_Task goal_
Every line from the one with "H25S with target Arg57, Asn98 and Asn102." up to and including the one with "Engineer: And K18G?" is to be output exactly as it appears below; pictures are not.

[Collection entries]
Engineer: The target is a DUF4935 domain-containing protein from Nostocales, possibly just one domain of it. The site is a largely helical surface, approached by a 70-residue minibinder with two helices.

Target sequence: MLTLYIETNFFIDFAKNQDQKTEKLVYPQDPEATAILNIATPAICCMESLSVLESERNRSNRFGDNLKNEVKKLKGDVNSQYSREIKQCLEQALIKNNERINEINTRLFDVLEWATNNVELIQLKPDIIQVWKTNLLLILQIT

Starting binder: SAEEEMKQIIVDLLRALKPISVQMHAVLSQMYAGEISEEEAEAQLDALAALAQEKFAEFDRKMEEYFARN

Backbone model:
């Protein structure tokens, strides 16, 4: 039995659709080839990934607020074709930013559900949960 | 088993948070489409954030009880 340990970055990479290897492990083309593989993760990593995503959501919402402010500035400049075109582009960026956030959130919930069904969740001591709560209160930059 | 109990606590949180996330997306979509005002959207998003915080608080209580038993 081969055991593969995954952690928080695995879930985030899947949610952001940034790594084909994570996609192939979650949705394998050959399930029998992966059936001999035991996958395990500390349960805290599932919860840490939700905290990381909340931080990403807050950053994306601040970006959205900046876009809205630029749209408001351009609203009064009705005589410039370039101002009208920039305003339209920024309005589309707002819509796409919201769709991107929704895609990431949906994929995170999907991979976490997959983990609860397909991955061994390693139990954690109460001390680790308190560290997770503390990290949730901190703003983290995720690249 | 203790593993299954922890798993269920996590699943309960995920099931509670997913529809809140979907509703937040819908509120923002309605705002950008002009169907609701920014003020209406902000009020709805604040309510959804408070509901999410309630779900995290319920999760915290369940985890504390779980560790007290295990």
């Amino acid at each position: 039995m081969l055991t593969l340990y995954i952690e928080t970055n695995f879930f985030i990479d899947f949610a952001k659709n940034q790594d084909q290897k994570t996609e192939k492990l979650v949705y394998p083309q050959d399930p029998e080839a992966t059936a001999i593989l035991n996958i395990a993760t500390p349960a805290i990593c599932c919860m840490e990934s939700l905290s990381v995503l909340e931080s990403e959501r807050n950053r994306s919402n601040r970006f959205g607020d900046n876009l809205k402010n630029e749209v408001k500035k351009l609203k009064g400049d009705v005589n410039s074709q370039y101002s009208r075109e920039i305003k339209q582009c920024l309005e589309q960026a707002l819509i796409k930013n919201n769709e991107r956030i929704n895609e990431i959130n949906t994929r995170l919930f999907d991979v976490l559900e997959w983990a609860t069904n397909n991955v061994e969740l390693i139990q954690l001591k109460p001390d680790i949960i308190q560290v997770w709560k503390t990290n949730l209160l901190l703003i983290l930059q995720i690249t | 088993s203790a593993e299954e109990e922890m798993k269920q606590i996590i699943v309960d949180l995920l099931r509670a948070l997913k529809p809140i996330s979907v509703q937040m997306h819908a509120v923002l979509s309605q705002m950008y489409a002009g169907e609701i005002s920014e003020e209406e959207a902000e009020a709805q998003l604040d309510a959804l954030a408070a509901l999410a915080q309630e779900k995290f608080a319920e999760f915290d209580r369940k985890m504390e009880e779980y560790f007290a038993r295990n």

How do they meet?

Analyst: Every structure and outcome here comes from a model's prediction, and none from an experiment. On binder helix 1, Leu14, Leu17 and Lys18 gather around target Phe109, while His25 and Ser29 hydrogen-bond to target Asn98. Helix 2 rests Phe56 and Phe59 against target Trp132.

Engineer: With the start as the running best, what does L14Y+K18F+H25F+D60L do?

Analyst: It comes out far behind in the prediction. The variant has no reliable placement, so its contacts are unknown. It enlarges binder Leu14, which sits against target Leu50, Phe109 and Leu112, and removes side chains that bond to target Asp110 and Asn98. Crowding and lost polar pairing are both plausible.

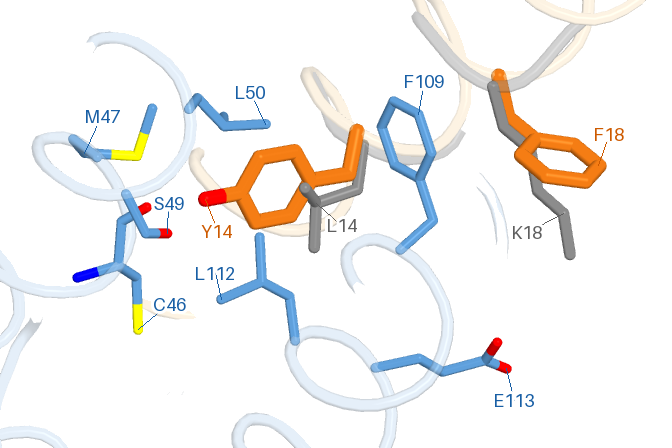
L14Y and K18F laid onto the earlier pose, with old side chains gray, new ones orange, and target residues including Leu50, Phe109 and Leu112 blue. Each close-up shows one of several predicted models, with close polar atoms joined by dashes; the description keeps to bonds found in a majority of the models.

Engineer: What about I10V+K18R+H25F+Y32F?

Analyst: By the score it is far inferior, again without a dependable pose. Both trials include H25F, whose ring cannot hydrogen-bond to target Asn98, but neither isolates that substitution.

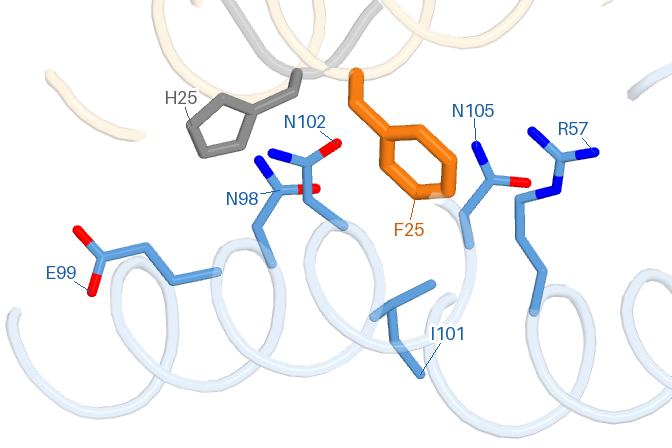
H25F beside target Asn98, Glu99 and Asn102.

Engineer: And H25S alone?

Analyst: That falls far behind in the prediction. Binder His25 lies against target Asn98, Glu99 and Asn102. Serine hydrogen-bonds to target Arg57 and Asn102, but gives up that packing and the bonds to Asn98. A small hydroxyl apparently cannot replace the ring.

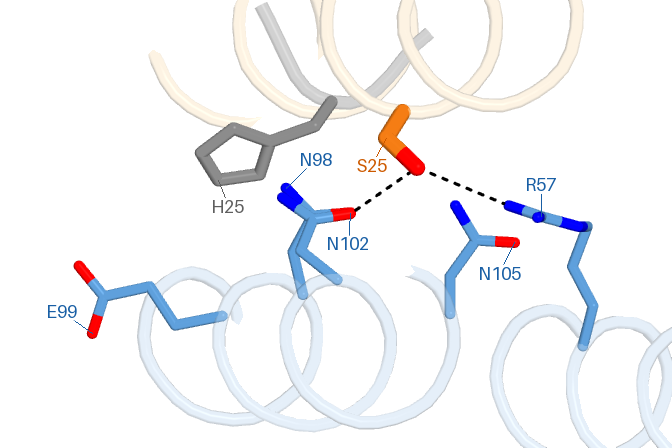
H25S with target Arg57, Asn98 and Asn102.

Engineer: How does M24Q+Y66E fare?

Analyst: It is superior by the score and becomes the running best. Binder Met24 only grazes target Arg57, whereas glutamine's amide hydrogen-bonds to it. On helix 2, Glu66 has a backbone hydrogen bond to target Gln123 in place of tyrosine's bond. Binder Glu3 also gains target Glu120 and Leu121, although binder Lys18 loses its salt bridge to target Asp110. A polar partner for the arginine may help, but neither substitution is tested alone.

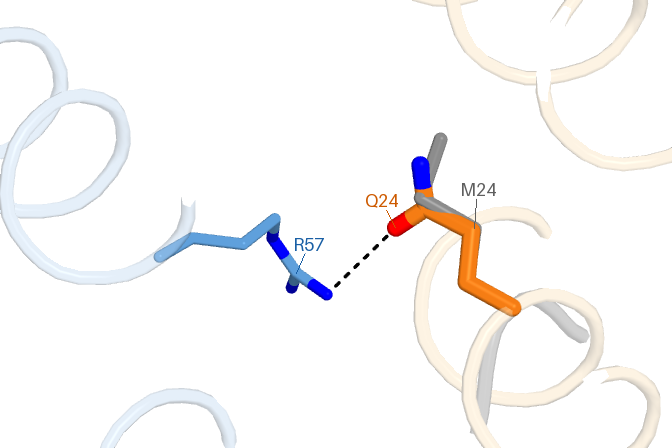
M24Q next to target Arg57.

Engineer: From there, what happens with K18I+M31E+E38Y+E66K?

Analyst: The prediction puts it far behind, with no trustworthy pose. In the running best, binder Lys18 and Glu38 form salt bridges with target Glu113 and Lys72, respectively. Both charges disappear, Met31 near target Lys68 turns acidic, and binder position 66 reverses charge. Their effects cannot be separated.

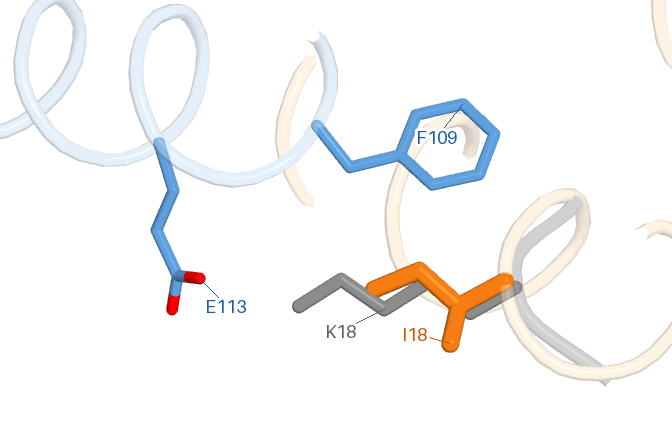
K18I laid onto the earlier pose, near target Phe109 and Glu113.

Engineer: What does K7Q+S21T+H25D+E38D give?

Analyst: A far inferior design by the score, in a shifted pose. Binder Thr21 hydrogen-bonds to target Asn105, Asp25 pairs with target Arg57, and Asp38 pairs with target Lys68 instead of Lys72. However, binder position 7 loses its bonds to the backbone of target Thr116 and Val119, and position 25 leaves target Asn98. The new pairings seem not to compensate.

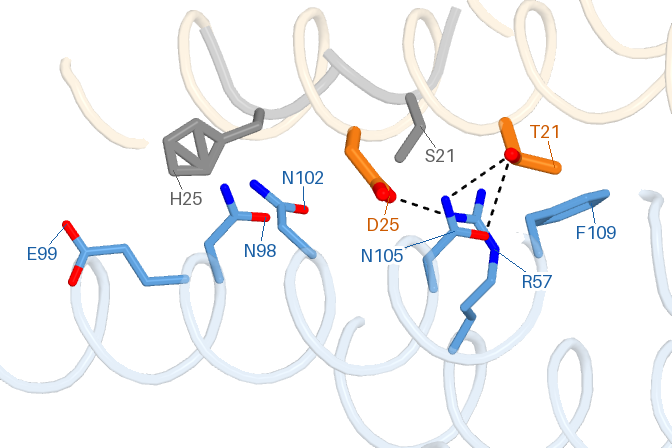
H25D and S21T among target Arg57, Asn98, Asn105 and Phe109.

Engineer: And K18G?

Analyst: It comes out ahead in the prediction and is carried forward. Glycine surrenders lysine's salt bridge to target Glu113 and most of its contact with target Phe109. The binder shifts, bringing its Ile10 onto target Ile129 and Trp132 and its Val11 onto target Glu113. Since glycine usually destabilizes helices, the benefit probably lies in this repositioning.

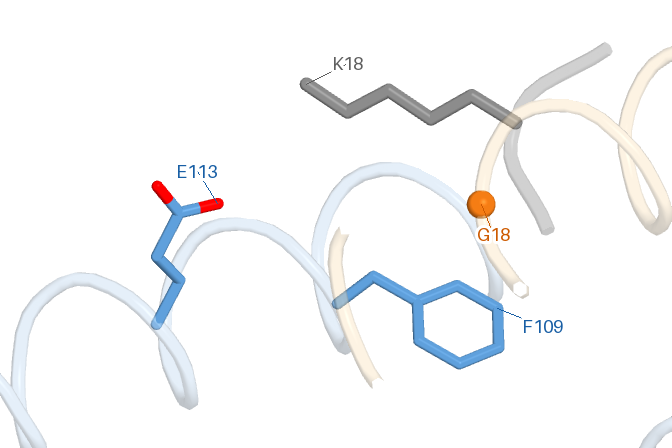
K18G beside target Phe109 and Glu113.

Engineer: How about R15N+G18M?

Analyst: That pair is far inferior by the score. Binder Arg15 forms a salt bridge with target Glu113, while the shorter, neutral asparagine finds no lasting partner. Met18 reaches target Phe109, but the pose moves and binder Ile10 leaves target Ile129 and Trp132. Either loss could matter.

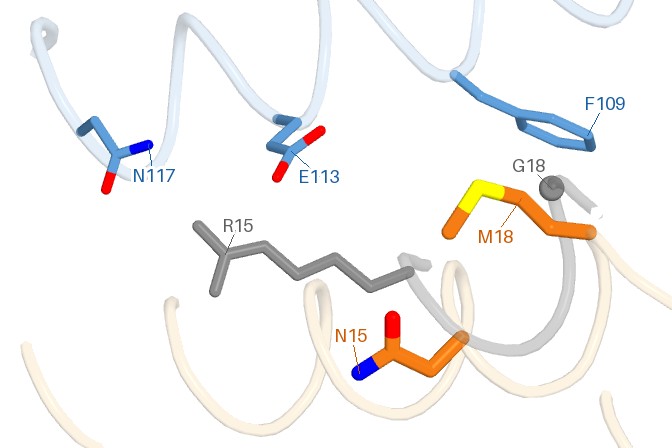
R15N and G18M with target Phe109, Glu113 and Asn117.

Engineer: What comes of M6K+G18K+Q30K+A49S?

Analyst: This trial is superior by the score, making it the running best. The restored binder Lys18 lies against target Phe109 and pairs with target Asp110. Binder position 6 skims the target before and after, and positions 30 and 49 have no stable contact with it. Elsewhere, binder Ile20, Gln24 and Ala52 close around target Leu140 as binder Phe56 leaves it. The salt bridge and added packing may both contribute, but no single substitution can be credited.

_Reply_
H25S with target Arg57, Asn98 and Asn102.

Engineer: How does M24Q+Y66E fare?

Analyst: It is superior by the score and becomes the running best. Binder Met24 only grazes target Arg57, whereas glutamine's amide hydrogen-bonds to it. On helix 2, Glu66 has a backbone hydrogen bond to target Gln123 in place of tyrosine's bond. Binder Glu3 also gains target Glu120 and Leu121, although binder Lys18 loses its salt bridge to target Asp110. A polar partner for the arginine may help, but neither substitution is tested alone.

M24Q next to target Arg57.

Engineer: From there, what happens with K18I+M31E+E38Y+E66K?

Analyst: The prediction puts it far behind, with no trustworthy pose. In the running best, binder Lys18 and Glu38 form salt bridges with target Glu113 and Lys72, respectively. Both charges disappear, Met31 near target Lys68 turns acidic, and binder position 66 reverses charge. Their effects cannot be separated.

K18I laid onto the earlier pose, near target Phe109 and Glu113.

Engineer: What does K7Q+S21T+H25D+E38D give?

Analyst: A far inferior design by the score, in a shifted pose. Binder Thr21 hydrogen-bonds to target Asn105, Asp25 pairs with target Arg57, and Asp38 pairs with target Lys68 instead of Lys72. However, binder position 7 loses its bonds to the backbone of target Thr116 and Val119, and position 25 leaves target Asn98. The new pairings seem not to compensate.

H25D and S21T among target Arg57, Asn98, Asn105 and Phe109.

Engineer: And K18G?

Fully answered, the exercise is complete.